According to satellite imagery recorded between September 2106 and June 2017, North Korea has stepped up its production of weapons-grade plutonium at a faster rate than previously asserted by military experts.
Recorded over an eight-month period, the new surveillance data reveals increased thermal activity around the primary nuclear plant of the Democratic People's Republic of Korea (DPRK), the radiochemical laboratory at the Yongbyon nuclear facility — an indicator, according to an American university center's project exclusively concerned with Pyongyang, of increased nuclear weapon production.
"The Radiochemical Laboratory operated intermittently and there have apparently been at least two unreported reprocessing campaigns to produce an undetermined amount of plutonium that can further increase North Korea's nuclear weapons stockpile," according to a report by 38 North, cited by Deutsche Welle.
The site's observations include the likelihood of Yongbyon's increase in the manufacture of enriched uranium, another key ingredient used by the DPRK to make nuclear weapons.
The satellite data, according to 38 North, also indicated previously unknown processing cycles for the production of "an undetermined amount of plutonium" that could "further increase North Korea's nuclear weapons stockpile" at Pyongyang's Experimental Light Water Reactor, dw.com reported.

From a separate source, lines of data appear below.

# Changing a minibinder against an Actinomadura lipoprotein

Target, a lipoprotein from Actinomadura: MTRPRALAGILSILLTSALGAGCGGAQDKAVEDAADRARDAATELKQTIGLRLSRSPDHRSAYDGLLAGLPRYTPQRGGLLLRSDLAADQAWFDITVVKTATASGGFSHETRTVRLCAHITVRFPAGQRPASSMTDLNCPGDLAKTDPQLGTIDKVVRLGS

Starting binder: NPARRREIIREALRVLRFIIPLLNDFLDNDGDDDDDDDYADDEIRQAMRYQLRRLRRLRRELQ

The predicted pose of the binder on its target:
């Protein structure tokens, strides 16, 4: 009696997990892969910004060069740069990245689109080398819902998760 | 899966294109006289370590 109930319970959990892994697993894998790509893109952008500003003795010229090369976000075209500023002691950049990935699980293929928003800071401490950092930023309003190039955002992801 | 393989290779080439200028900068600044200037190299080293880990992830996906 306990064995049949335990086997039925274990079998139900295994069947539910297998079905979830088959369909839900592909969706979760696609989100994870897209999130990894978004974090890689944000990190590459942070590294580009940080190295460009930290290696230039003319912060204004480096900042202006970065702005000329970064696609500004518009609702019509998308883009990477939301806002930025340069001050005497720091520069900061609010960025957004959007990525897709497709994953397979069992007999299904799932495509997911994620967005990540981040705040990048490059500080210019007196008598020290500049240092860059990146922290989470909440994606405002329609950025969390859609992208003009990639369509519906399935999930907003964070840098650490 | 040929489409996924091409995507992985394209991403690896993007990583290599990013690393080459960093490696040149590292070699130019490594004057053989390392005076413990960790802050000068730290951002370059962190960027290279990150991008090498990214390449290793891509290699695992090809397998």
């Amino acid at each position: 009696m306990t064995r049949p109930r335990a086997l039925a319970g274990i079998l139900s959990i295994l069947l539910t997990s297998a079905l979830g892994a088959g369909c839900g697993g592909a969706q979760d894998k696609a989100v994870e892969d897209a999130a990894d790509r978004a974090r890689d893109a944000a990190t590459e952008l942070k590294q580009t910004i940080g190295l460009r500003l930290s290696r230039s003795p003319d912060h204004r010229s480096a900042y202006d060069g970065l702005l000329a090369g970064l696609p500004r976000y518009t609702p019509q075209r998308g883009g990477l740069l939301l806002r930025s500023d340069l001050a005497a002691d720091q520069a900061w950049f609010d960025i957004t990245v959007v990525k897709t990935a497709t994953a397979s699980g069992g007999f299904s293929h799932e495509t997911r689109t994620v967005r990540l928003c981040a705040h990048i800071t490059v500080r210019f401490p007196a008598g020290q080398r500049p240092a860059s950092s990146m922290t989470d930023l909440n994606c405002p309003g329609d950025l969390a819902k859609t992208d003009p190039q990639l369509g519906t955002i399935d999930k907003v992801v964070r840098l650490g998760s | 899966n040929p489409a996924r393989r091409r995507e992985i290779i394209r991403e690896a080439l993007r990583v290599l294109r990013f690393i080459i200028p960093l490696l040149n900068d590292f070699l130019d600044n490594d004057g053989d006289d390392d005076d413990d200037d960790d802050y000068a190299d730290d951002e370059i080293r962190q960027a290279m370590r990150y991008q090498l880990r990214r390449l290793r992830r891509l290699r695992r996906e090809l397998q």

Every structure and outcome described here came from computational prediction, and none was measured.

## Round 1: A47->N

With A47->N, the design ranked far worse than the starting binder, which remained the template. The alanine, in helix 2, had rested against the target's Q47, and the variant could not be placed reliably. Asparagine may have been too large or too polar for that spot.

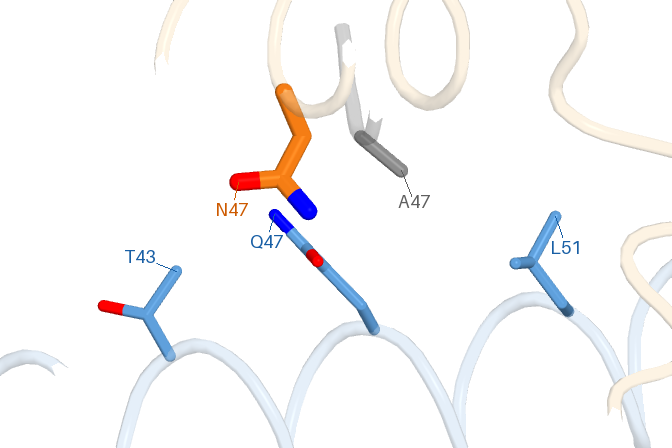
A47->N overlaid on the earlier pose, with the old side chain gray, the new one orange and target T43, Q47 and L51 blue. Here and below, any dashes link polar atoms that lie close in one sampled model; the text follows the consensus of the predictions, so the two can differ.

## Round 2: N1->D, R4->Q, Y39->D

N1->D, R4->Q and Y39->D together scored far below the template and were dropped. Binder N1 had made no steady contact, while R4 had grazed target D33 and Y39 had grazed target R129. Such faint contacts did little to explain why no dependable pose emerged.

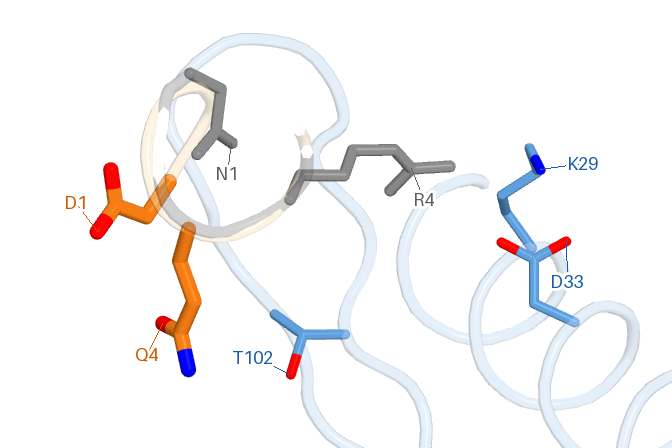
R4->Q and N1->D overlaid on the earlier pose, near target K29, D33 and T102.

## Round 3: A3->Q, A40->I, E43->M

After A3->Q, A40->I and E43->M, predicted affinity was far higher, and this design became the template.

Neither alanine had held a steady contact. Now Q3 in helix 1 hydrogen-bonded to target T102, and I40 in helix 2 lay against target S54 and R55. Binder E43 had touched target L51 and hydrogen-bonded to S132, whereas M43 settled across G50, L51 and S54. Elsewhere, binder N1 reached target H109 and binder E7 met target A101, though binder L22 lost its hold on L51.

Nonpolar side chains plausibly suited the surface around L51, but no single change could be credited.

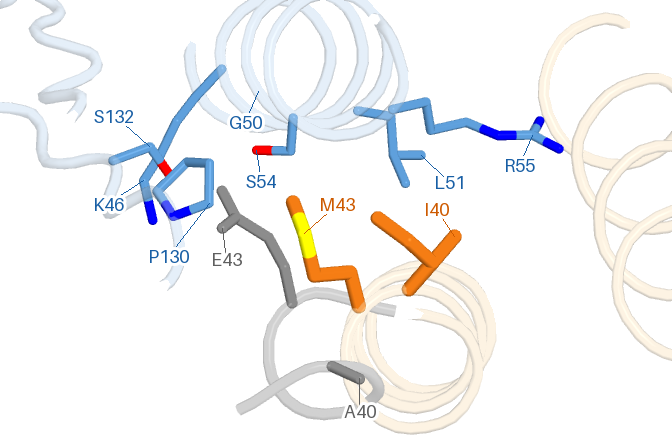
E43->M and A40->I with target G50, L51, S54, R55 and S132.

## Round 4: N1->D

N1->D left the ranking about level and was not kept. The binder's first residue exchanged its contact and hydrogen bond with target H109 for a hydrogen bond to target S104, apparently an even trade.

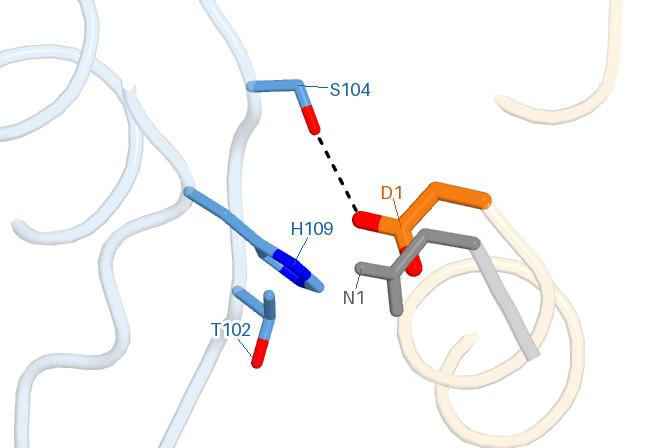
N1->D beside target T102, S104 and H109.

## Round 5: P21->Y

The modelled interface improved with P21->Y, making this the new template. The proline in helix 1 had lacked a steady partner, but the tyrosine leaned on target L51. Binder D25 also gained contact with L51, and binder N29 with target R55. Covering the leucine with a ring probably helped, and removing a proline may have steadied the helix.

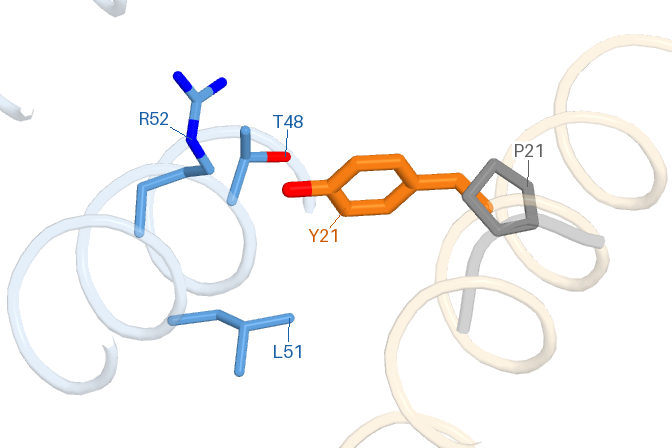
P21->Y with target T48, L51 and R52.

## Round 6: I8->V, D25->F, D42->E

In response to ongoing indications of continued nuclear weapons development by Pyongyang, the administration of US President Donald Trump has sought new sanctions on Chinese banks that do business with the DPRK, according to anonymous sources.
China and Russia — permanent members alongside the US of the United Nations Security Council — have so far resisted efforts by Trump advisors to inculcate new stiffer sanctions against the DPRK.
Experts have previously noted that Pyongyang may possess as many as 20 nuclear bombs, and have displayed the capacity to produce one new bomb every month.